In the instant case, the plaintiff makes no mention of the SPD nor does he allege a conflict between the plan and SPD in his amended complaint. Instead, the plaintiff asserts a litany of reasons why the Court should not enforce the 18-month notice requirement, all of which the Court finds both unpersuasive and wholly unsupported by legal authority. The Court acknowledges the fact that ultimately Marsh was determined to have a Social Security disability at or within 60 days from his termination. However, that determination did not occur until more than 36 months after his termination. Finding no legal basis on which to diverge from strict enforcement of the 18-month statutory notice requirement, the Court must dismiss the plaintiff's claim.

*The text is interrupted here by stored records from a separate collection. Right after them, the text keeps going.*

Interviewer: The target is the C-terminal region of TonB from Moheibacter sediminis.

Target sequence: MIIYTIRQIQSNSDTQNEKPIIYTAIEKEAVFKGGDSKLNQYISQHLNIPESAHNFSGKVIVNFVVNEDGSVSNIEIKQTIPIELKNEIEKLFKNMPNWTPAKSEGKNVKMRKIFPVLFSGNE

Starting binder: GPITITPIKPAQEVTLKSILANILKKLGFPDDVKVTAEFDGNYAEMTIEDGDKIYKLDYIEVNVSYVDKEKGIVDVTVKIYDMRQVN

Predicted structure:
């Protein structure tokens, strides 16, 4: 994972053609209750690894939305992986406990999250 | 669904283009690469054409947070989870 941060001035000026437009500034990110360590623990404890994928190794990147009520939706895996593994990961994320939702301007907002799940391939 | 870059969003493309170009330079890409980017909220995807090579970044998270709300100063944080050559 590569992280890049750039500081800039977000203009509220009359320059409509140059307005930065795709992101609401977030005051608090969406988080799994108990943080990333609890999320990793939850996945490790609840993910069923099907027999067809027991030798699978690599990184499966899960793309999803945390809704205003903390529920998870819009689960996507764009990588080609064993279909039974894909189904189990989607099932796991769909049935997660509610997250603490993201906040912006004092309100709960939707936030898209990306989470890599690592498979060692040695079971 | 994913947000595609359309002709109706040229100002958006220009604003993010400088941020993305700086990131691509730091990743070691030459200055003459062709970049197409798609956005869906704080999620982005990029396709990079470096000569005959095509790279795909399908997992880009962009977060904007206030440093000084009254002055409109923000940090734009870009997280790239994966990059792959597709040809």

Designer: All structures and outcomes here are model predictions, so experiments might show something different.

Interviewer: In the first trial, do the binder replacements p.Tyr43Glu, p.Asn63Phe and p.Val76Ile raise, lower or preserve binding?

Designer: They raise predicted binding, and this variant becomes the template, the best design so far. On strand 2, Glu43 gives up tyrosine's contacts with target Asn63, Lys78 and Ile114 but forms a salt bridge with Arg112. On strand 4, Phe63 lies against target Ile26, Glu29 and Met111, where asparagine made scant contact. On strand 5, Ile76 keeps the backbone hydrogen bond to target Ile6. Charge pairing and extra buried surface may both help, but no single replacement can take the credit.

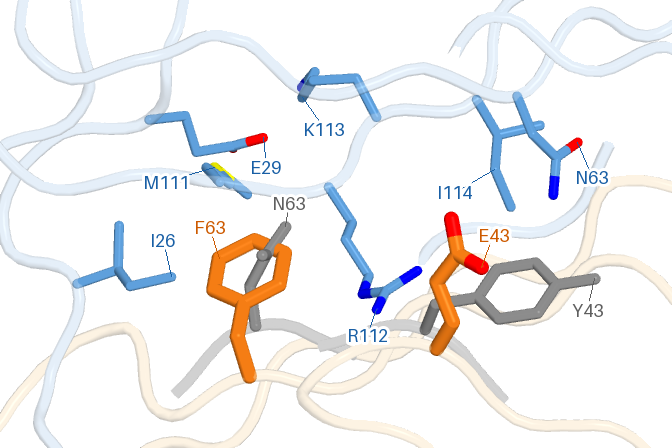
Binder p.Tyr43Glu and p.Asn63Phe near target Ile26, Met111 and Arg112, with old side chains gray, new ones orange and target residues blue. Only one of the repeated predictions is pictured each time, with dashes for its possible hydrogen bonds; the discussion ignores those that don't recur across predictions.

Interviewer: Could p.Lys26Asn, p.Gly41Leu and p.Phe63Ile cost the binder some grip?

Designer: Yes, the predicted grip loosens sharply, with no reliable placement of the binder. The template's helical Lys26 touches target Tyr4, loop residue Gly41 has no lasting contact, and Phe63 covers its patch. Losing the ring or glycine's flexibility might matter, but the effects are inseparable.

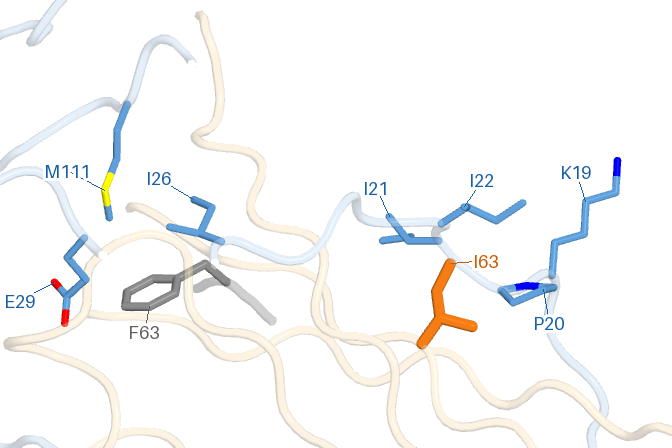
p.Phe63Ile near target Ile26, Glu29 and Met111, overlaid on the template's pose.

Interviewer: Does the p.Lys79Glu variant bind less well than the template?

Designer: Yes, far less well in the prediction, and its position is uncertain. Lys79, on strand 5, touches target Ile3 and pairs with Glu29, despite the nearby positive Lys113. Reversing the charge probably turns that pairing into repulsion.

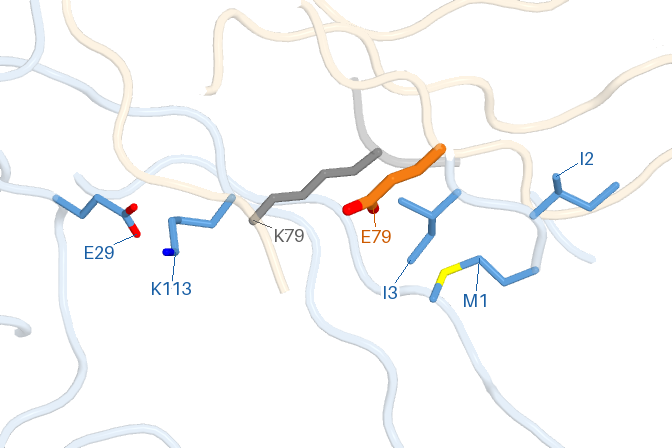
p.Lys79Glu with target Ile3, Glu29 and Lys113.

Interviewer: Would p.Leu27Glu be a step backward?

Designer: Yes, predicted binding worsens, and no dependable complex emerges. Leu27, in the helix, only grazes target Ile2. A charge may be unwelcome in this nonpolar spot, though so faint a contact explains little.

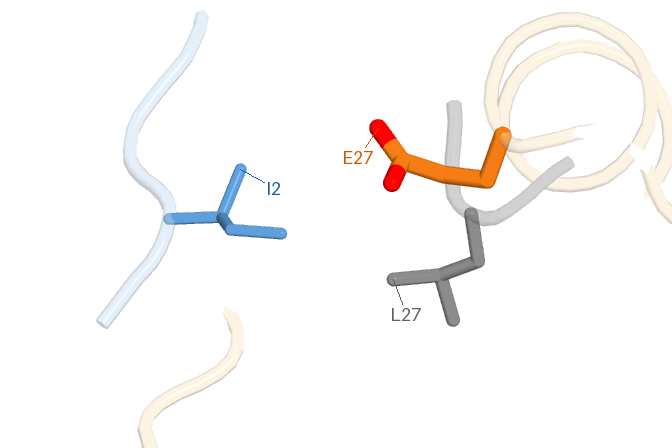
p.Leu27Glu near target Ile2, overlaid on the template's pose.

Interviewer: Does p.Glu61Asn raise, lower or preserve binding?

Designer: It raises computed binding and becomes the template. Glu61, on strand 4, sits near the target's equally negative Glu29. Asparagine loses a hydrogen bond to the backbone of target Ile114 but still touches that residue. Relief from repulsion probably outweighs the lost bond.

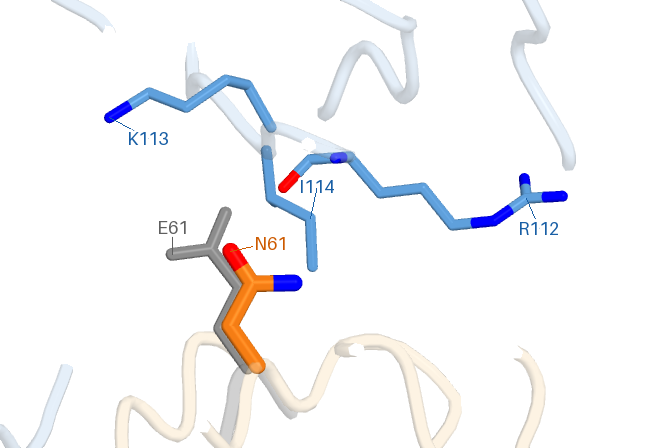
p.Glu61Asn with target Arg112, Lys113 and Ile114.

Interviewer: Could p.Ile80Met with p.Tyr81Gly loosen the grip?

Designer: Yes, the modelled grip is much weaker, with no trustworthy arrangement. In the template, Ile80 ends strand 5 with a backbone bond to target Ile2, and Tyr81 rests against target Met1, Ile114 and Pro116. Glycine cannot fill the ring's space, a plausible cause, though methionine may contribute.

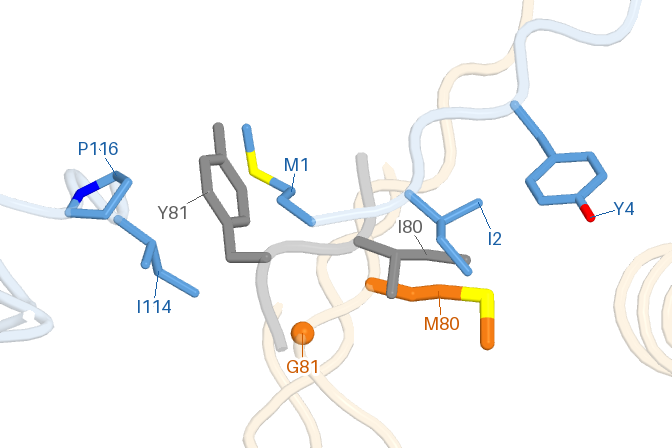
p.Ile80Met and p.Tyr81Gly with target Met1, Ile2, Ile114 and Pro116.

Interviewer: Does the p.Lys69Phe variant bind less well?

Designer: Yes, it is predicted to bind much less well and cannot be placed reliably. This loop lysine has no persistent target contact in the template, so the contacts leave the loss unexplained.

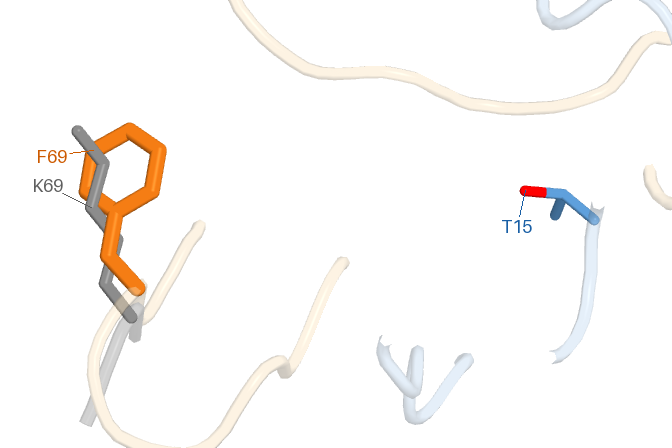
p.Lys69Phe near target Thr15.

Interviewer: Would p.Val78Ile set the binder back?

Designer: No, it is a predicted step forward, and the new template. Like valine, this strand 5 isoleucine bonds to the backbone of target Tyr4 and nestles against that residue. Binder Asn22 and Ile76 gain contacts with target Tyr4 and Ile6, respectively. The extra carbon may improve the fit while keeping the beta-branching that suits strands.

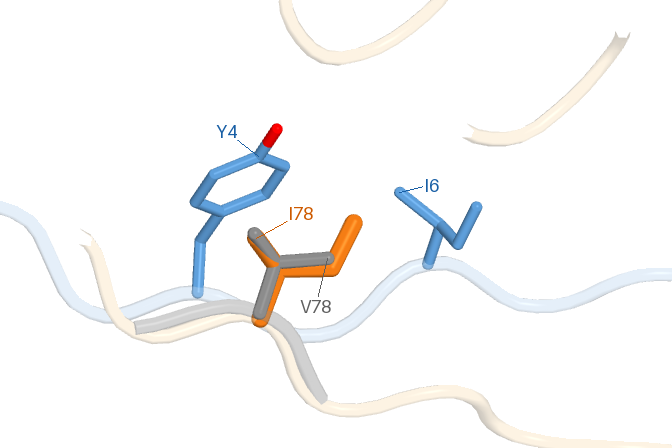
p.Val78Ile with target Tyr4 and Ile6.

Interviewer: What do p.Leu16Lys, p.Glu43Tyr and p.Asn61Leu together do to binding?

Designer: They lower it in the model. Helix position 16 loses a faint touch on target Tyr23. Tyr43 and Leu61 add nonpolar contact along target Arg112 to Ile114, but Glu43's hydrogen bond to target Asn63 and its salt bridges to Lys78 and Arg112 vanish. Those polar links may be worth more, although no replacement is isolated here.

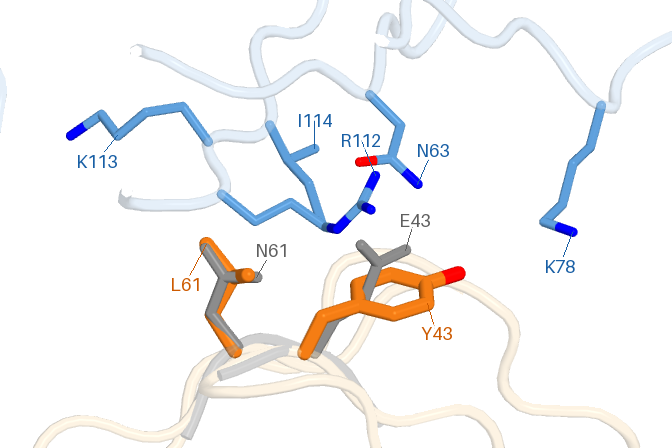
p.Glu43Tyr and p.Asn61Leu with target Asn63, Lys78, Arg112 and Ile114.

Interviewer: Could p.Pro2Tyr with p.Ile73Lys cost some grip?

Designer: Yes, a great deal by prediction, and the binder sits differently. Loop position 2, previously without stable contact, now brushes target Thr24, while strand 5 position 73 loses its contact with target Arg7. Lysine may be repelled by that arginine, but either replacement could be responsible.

B. Breach of Fiduciary Duty Claim
In his second cause of action, Marsh alleges that the defendant's failure to extend coverage to himself and to all other persons similarly situated constituted a breach of fiduciary duty. The defendant argues that as a former employee who has failed to state a claim for ERISA *1047 benefits (e.g., COBRA continuation coverage), Marsh has no standing to bring a breach of fiduciary duty claim on behalf of the plan. The Court agrees. Because the plaintiff has no colorable claim to vested benefits in the form of an 11-month disability extension of COBRA continuation coverage, he has no standing to pursue his second claim of breach of fiduciary duty. Adamson v. Armco, 44. F.3d 650, 654 (1995). Accordingly, the Court will grant the defendant's motion to dismiss this claim.
IT IS HEREBY ORDERED that the defendant's motion to dismiss (Filing No. 18) the amended complaint is granted.
NOTES
[1] Parallel citations to the Internal Revenue Code and Public Health Code are omitted from this memorandum.